The 2024–25 season would be Sima's most successful yet, winning the Intercontinental Cup, the Spanish Supercup and the Copa del Rey. Sima recorded his best numbers with Unicaja in the Copa del Rey semifinal against La Laguna Tenerife, scoring 21 points.

===Valencia Basket (2025–present)===
On 4 July 2025, Sima signed a three-season contract with Valencia Basket of the Liga ACB and EuroLeague. Valencia paid the release clause of the contract that bound Sima to Unicaja.

==National team career==
Sima represented the Spanish U20 team in the 2015 and 2016 U20 European Championship, winning the latter.

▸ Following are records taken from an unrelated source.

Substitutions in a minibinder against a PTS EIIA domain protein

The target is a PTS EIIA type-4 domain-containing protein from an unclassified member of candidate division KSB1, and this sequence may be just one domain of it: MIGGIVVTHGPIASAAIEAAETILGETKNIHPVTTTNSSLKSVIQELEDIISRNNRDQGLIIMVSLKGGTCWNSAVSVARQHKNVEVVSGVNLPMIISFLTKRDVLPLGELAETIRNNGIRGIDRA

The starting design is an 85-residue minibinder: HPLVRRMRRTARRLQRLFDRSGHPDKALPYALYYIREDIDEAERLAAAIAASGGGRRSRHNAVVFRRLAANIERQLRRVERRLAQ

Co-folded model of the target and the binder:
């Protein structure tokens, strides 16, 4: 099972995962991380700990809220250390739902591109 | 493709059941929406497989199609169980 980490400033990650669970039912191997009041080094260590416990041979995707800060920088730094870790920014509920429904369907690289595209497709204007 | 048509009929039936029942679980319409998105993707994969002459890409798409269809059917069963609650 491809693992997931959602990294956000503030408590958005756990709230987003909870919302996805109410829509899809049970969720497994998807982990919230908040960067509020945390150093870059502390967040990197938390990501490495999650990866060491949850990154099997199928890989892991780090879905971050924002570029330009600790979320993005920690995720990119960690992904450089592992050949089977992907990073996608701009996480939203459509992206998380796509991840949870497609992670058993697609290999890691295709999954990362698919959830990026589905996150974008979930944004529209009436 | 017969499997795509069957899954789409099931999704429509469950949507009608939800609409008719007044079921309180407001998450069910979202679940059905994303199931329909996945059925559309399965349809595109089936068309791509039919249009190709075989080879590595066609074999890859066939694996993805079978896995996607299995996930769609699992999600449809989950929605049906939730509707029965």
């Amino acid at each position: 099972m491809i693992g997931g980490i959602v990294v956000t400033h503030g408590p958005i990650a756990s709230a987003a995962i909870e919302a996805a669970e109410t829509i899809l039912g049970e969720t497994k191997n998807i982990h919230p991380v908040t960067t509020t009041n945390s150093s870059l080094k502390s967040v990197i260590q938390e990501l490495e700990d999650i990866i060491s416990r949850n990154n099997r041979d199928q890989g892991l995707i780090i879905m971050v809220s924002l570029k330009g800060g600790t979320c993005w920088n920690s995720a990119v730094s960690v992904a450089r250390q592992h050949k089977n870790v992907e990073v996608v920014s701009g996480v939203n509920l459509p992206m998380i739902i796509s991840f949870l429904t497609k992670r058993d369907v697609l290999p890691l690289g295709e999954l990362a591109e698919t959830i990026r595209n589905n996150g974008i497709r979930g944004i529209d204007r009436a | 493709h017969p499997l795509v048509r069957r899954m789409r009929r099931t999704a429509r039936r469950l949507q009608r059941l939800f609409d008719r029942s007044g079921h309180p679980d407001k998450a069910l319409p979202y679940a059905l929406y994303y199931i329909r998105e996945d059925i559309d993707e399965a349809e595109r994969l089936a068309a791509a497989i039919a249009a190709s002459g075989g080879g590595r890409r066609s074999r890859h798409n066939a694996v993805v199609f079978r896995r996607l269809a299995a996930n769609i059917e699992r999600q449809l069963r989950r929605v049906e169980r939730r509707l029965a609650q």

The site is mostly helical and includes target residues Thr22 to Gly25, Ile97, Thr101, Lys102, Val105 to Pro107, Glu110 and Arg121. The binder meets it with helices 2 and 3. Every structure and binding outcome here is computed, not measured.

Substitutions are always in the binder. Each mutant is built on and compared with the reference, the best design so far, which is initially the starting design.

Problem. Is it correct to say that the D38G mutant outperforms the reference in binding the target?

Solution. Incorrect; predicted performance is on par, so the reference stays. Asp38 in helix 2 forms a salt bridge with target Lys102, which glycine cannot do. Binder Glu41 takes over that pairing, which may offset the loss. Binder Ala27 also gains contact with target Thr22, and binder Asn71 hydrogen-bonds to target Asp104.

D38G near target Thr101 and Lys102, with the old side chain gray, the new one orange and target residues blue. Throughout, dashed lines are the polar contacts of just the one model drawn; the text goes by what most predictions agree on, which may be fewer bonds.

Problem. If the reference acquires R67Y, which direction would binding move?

He made his debut for the Spanish national team in November 2021, in a win over North Macedonia during the 2023 World Cup qualifiers. Sima was Spain's top scorer with 17 points.

==Career statistics==

===Domestic leagues===

| Year | Team | League | GP | MPG | FG% | 3P% | FT% | RPG | APG | SPG | BPG | PPG |
|---|---|---|---|---|---|---|---|---|---|---|---|---|
| 2018–19 | Manresa | ACB | 21 | 8.4 | .476 | - | .350 | 2.0 | .1 | .3 | .3 | 2.2 |
| 2019–20 | Manresa | ACB | 1 | 11.1 | .750 | - | - | 7.0 | 1.0 | - | - | 6.0 |
| 2019–20 | Ourense | LEB Oro | 7 | 18.1 | .575 | - | .600 | 4.3 | .6 | .4 | .3 | 8.7 |
| 2020–21 | Manresa | ACB | 34 | 9.4 | .596 | - | .526 | 2.3 | .5 | .3 | .1 | 5.9 |
| 2021–22 | Manresa | ACB | 36 | 17.3 | .533 | - | .585 | 4.0 | .9 | .6 | .6 | 7.4 |
| 2022–23 | Venezia | LBA | 6 | 7.5 | .400 | - | - | 2.0 | .8 | .2 | .3 | 1.3 |
| 2022–23 | Málaga | ACB | 25 | 15.1 | .592 | .000 | .429 | 3.6 | 1.1 | .4 | .4 | 5.4 |
| 2023–24 | Málaga | ACB | 37 | 15.3 | .553 | .000 | .591 | 3.3 | .9 | .4 | .4 | 5.3 |

===College===

| Year | Team | GP | GS | MPG | FG% | 3P% | FT% | RPG | APG | SPG | BPG | PPG |
|---|---|---|---|---|---|---|---|---|---|---|---|---|
| 2015–16 | St. John's | 25 | 18 | 23.4 | .487 | .500 | .386 | 5.7 | 1.2 | .6 | 2.4 | 7.3 |
| 2016–17 | St. John's | 10 | 8 | 17.8 | .447 | - | .720 | 3.5 | .6 | .4 | .5 | 6.0 |
| 2017–18 | Oklahoma State | 27 | 8 | 14.6 | .500 | .000 | .425 | 3.1 | .3 | .5 | 1.1 | 3.7 |
| Career |  | 62 | 34 | 18.7 | .484 | .333 | .459 | 4.2 | .7 | .5 | 1.5 | 5.5 |

==Personal life==
Sima speaks Catalan, Spanish and English. He has four brothers and two sisters. One of his brothers, Ousman Sima, plays basketball professionally for Albacete Basket.